Despite the fact that Maple Leaf Gardens is a historic venue that inspires a great deal of nostalgia amongst hockey fans and Torontonians, MLSE remained focused on profit-making and maneuvered to ensure that the venue would not compete for lucrative concerts and shows with its own holdings. Even Canadian billionaire Eugene Melnyk’s attempt to purchase and refurbish the building to be the home of the OHL’s St. Mike’s Majors, a proposal that hinged on a nostalgic memory of the venue and a passion for amateur and junior hockey, was rejected. While a renovated 10,000 seat arena may not have competed with the ultra-modern Air Canada Centre, it might have lured events away from the MLSE-owned 9000-seat Ricoh Coliseum. And the possibility of well-attended live hockey in downtown Toronto was certainly not palatable for MLSE, a fact made clear by its President Richard Peddie:
We did not want [Maple Leaf Gardens] as a live – to be candid – competing venue. . . . We just did not want that in the marketplace.
The approach of MLSE must be understood in the larger context of professional sports ownership in Toronto, in which a small number of individuals have competed to acquire greater and greater control over not only sport ownership, but also the associated media and venue revenue.

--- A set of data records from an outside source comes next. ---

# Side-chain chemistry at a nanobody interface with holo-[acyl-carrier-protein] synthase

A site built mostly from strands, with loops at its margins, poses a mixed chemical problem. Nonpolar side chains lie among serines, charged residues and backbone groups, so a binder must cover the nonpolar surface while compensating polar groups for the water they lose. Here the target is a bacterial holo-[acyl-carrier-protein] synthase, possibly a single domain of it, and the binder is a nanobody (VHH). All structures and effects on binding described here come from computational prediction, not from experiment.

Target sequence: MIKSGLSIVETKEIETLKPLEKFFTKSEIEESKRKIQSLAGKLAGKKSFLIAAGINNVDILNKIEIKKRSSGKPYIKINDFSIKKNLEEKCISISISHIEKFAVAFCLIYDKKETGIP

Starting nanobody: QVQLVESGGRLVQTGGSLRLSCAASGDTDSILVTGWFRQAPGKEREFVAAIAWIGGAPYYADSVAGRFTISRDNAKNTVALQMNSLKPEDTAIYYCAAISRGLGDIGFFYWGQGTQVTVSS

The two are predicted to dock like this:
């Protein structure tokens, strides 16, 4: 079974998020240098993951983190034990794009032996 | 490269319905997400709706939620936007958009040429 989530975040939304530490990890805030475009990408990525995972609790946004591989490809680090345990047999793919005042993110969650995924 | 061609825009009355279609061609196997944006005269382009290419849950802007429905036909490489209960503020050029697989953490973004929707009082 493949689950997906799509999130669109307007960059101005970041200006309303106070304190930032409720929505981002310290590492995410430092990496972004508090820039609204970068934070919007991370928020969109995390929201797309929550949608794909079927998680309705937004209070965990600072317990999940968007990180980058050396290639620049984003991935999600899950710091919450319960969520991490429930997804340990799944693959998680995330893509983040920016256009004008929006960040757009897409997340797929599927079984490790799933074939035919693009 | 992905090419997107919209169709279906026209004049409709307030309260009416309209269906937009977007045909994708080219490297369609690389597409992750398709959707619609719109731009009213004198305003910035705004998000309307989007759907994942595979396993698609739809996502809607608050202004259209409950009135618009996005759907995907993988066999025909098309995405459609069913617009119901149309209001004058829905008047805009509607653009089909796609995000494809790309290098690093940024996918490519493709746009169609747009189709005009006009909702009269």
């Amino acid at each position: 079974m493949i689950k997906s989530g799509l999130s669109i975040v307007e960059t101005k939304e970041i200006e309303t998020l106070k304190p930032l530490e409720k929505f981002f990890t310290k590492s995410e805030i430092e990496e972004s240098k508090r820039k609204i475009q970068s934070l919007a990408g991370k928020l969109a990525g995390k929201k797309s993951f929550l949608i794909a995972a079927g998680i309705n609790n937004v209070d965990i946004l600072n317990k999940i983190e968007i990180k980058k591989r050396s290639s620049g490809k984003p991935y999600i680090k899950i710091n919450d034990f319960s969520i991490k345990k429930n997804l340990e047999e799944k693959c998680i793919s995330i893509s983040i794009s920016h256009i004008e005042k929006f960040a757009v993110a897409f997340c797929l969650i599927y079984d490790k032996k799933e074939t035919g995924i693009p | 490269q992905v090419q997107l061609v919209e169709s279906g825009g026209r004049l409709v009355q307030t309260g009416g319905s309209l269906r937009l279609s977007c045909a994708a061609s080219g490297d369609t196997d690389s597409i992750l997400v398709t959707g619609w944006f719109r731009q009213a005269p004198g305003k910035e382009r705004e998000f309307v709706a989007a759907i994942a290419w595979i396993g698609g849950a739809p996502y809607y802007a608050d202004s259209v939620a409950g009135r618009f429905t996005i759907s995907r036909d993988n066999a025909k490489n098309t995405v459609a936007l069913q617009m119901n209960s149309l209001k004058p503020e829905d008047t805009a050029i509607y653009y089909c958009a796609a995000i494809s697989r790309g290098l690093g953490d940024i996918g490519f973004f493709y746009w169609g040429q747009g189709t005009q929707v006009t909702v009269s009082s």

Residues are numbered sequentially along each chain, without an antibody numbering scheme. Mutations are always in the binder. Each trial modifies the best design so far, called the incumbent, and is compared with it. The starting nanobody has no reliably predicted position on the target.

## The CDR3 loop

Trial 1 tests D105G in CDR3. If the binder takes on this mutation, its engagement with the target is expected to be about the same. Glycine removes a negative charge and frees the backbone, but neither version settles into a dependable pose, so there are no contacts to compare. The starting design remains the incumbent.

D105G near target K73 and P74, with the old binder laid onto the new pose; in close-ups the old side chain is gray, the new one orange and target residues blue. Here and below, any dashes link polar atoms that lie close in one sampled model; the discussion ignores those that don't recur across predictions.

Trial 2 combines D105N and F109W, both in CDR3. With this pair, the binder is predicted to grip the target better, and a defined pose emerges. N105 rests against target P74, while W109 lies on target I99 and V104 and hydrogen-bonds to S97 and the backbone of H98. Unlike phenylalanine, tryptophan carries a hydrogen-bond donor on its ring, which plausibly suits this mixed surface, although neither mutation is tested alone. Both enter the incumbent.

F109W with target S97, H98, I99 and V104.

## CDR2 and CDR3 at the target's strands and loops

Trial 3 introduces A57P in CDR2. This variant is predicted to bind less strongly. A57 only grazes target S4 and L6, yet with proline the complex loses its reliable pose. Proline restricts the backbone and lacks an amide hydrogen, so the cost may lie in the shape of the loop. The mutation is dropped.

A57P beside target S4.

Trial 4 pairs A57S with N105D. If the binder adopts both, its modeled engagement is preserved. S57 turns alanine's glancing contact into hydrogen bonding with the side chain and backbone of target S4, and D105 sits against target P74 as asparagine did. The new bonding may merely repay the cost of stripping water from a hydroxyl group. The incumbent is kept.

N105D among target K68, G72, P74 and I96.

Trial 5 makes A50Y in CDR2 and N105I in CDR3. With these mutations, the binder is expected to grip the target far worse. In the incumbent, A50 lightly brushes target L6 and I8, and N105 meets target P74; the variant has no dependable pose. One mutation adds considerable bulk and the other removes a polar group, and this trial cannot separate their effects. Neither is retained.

Complicating the fate of Maple Leafs Gardens is its beloved status amongst hockey fans and citizens of Toronto. The building was famously constructed in the midst of the Great Depression (the labour politics of that construction is a story for another day) and hosted the Maple Leafs from 1931-1999. The venue also played host to a range of other events, including basketball, lacrosse, boxing and professional wrestling. Among its more famous performers or guests were Muhammad Ali, The Beatles, and Winston Churchill, and in 2007 the Government of Canada declared it a national heritage site. But foremost, it is remembered as an iconic hockey arena for one of the NHL’s Original 6 franchises – the first description of Maple Leaf Gardens’ “heritage value” by Canada’s Historic Places, a joint federal-provincial government organization, notes its status as
one of the most renowned “shrines” in the history of hockey and home to the Toronto Maple Leafs for sixty-eight years, it was associated with many of professional hockey’s legendary players and with many of the game’s most exciting and exhilarating moments.

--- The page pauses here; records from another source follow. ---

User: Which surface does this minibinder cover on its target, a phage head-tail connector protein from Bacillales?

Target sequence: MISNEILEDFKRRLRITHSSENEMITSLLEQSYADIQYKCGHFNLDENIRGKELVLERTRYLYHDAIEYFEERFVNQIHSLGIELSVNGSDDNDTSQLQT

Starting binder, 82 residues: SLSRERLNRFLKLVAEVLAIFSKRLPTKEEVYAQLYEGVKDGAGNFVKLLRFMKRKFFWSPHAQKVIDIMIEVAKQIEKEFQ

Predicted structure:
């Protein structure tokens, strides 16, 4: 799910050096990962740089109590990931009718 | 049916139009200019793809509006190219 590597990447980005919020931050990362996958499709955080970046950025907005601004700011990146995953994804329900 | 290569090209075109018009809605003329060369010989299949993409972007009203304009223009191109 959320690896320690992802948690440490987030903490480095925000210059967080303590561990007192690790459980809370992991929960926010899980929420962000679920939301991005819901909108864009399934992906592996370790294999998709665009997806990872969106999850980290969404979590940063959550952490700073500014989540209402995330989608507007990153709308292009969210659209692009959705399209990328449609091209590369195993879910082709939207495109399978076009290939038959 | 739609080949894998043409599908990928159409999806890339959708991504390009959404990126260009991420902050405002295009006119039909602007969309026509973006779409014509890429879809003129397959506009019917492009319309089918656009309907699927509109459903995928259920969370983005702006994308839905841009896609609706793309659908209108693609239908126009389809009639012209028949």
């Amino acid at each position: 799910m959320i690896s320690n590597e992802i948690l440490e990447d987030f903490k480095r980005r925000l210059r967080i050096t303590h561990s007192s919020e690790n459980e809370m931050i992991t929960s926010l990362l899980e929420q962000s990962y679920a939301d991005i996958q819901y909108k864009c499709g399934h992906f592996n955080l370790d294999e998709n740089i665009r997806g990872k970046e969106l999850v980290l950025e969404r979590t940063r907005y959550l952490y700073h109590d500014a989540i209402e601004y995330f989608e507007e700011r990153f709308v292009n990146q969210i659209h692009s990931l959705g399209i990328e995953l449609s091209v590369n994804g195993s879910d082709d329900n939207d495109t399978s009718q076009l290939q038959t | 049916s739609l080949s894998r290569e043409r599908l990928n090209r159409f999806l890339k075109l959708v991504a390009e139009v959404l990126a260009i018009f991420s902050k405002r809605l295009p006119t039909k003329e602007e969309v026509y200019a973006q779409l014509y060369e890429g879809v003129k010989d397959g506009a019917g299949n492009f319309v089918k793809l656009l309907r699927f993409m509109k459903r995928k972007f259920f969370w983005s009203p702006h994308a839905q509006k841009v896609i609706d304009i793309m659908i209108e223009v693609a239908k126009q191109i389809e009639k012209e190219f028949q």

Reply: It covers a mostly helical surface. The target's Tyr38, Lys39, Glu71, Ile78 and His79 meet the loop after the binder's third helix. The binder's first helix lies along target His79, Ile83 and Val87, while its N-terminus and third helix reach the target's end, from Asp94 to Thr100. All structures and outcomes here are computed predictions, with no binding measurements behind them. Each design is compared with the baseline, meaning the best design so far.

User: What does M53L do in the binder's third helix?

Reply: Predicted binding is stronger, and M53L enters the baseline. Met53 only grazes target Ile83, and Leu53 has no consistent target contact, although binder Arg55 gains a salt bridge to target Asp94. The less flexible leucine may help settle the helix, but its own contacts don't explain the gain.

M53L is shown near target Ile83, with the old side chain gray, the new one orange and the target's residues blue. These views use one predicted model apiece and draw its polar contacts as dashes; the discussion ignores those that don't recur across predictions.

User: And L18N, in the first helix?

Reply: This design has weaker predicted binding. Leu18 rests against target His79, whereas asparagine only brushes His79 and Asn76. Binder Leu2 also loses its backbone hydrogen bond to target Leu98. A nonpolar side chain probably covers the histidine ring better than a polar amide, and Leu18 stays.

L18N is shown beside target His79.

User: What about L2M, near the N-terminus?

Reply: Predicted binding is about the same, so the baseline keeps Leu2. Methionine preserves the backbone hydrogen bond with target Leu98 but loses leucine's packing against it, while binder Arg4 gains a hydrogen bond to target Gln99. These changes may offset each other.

However, despite the arena’s importance to the heritage of Toronto and the nostalgic attachment still felt by many Maple Leafs, MLSE’s focus remains fully on the bottom line – as its initial lawsuit against Ryerson University attests. Even MLSE’s insistence that Ryerson not use the name “Maple Leaf Gardens” for the new complex speaks to an unwavering win-at-all-costs corporate mentality that completely disregards the nostalgia or attachment to place felt so powerfully by many hockey fans.
Nonetheless, it looks as though a renamed Maple Leaf Gardens will again be hosting hockey, albeit on a dramatically reduced scale compared to its past. Nonetheless, despite the politics of the building’s present day usage, it is encouraging that a historic hockey arena will now serve as a site for men’s and women’s amateur hockey. As professional sports franchises continue to seek greater profits and diversified revenue streams, it will be interesting to observe the political contestation for the utility and social meaning of old arenas and stadiums.